Oliver Heaviside is unusual - perhaps even unique - among the scientists and engineers in that he had no formal education beyond leaving school at the age of sixteen. He was somewhat deaf and lived a rather solitary life, and few people could ever claim to have known him at a personal level. His name is attached to at least two phenomena - the Heaviside step function and the Heaviside layer - in common use today.

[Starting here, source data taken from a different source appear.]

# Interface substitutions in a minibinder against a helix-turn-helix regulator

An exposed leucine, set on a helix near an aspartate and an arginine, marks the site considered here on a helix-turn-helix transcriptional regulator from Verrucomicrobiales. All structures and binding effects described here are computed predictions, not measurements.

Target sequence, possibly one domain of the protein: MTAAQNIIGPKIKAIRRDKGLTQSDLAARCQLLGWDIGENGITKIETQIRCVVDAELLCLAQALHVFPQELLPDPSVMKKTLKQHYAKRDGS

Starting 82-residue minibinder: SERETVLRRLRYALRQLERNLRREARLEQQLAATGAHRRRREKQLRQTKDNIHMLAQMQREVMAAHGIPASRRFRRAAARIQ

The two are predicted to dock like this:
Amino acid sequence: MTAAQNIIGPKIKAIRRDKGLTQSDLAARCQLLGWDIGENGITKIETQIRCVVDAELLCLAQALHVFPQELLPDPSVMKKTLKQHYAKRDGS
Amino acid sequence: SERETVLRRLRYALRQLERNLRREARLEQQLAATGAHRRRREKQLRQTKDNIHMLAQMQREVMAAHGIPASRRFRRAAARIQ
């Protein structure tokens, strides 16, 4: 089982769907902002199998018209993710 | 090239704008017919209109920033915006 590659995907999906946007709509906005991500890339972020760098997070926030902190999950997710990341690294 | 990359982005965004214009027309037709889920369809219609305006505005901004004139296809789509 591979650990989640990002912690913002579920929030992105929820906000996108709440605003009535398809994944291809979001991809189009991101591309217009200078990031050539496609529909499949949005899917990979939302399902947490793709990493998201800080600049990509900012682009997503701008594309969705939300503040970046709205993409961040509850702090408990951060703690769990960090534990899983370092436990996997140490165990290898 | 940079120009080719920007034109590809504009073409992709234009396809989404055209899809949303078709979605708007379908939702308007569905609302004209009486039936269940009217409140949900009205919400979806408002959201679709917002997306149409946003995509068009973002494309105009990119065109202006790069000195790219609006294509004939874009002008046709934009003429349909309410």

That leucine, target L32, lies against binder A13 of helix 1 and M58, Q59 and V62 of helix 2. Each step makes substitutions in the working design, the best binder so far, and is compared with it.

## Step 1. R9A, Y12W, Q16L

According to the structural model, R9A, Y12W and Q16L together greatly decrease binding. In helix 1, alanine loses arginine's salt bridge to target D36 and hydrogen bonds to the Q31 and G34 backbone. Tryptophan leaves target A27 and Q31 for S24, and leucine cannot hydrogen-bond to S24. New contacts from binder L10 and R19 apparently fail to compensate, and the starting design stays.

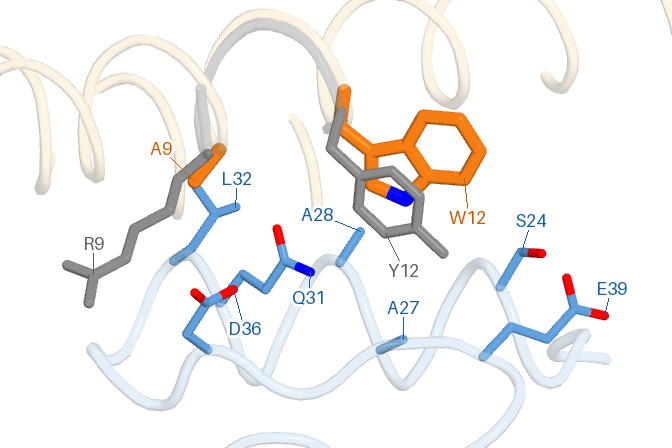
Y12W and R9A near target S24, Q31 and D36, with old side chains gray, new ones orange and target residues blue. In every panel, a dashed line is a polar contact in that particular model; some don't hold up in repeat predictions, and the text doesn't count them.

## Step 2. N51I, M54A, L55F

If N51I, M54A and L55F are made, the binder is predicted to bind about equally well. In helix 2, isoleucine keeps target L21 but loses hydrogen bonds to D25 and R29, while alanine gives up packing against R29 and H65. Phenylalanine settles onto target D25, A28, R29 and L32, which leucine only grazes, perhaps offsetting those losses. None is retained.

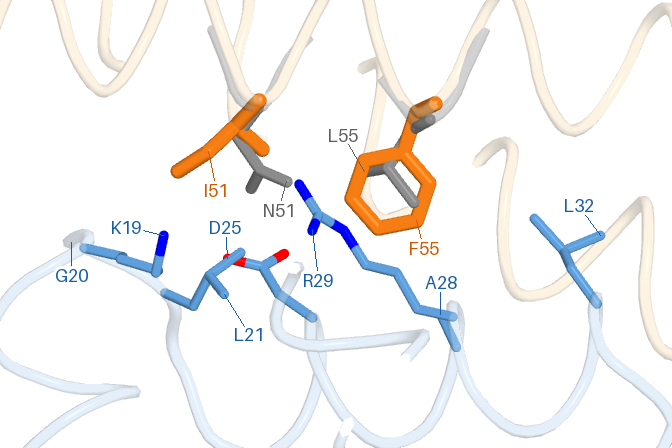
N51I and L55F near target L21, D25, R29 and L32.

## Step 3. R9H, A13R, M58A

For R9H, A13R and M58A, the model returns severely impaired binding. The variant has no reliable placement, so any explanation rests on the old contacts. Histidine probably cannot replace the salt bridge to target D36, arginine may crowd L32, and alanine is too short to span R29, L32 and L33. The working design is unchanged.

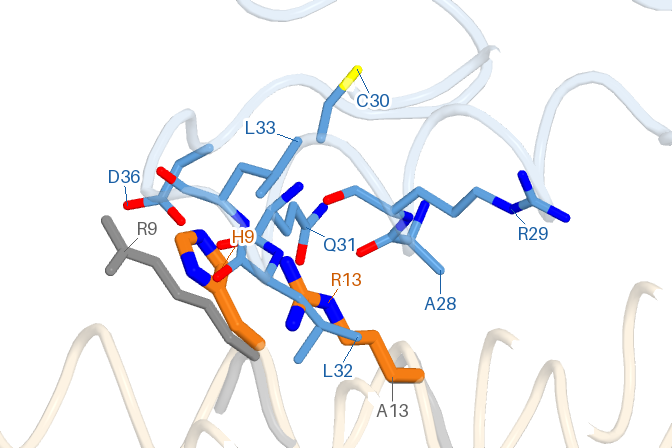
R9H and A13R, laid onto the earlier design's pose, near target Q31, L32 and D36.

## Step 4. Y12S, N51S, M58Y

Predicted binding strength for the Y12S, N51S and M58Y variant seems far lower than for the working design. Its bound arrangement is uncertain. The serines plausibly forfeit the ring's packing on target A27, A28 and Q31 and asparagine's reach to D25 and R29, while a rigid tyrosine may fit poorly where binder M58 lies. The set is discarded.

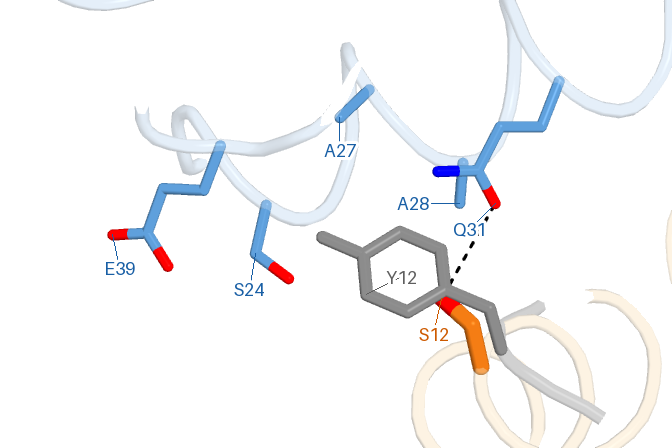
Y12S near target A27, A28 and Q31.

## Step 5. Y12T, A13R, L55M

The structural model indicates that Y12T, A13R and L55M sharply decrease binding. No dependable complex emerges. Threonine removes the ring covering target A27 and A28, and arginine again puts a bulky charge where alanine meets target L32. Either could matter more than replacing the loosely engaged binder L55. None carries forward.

Oliver Heaviside was born on May 18, 1850, at 55 King Street in Camden Town in north London. He was the youngest of four brothers. His father, Thomas Heaviside, was a wood engraver originally from Stockton-on- Tees in north-east England, and had come to London in 1849. Camden Town in the middle of the 19th century was typical of the developing Victorian metropolitan life, with its crowded, smoke-polluted environment.

He left school at sixteen, and pursued his studies at home. Then, at the age of eighteen he took a job (the only paid employment he ever had) with the Great Northern Telegraph Company, working in Newcastle and in Denmark. There seems little doubt that Wheatstone was instrumental in getting him this job. During this time he had started to study Maxwell’s work, and began to publish articles in the Philosophical Magazine and elsewhere, on various aspects of circuit and telegraph theory.

After six years, in 1874, he left this job and returned to live with his parents. Two years later the family moved to 3 St. Augustine’s Road, a few hundred yards from Heaviside’s birthplace. The house was owned by the Midland Railway Company.

Recognition did ultimately come to Heaviside. He was elected Fellow of the Royal Society in 1891. He was sent a formal notice asking him to come to London to be admitted, but wanted nothing of it.

In 1921 the Institution of Electrical Engineers (IEE) instituted its Faraday Medal, and selected Heaviside as its first recipient. He was asked what form he thought the medal ought to take, and replied ‘about three inches in diameter, one inch thick, and made of solid gold’. Since it was out of the question for him to travel to London, the then President of the IEE, J. S. Highfield went to Torquay to present him with it.

Heaviside’s published output was quite prodigious, and he published in The Electrician and the Philosophical Magazine and elsewhere, as well as collected papers in two books: Electrical Papers (in two volumes) and Electromagnetic Theory (in three volumes).

Heaviside died on 3 February 1925, and his body is buried in Paignton Cemetery. Although there are no blue plaques in Camden commemorating his birth or where he lived, the IEE erected one in Torquay.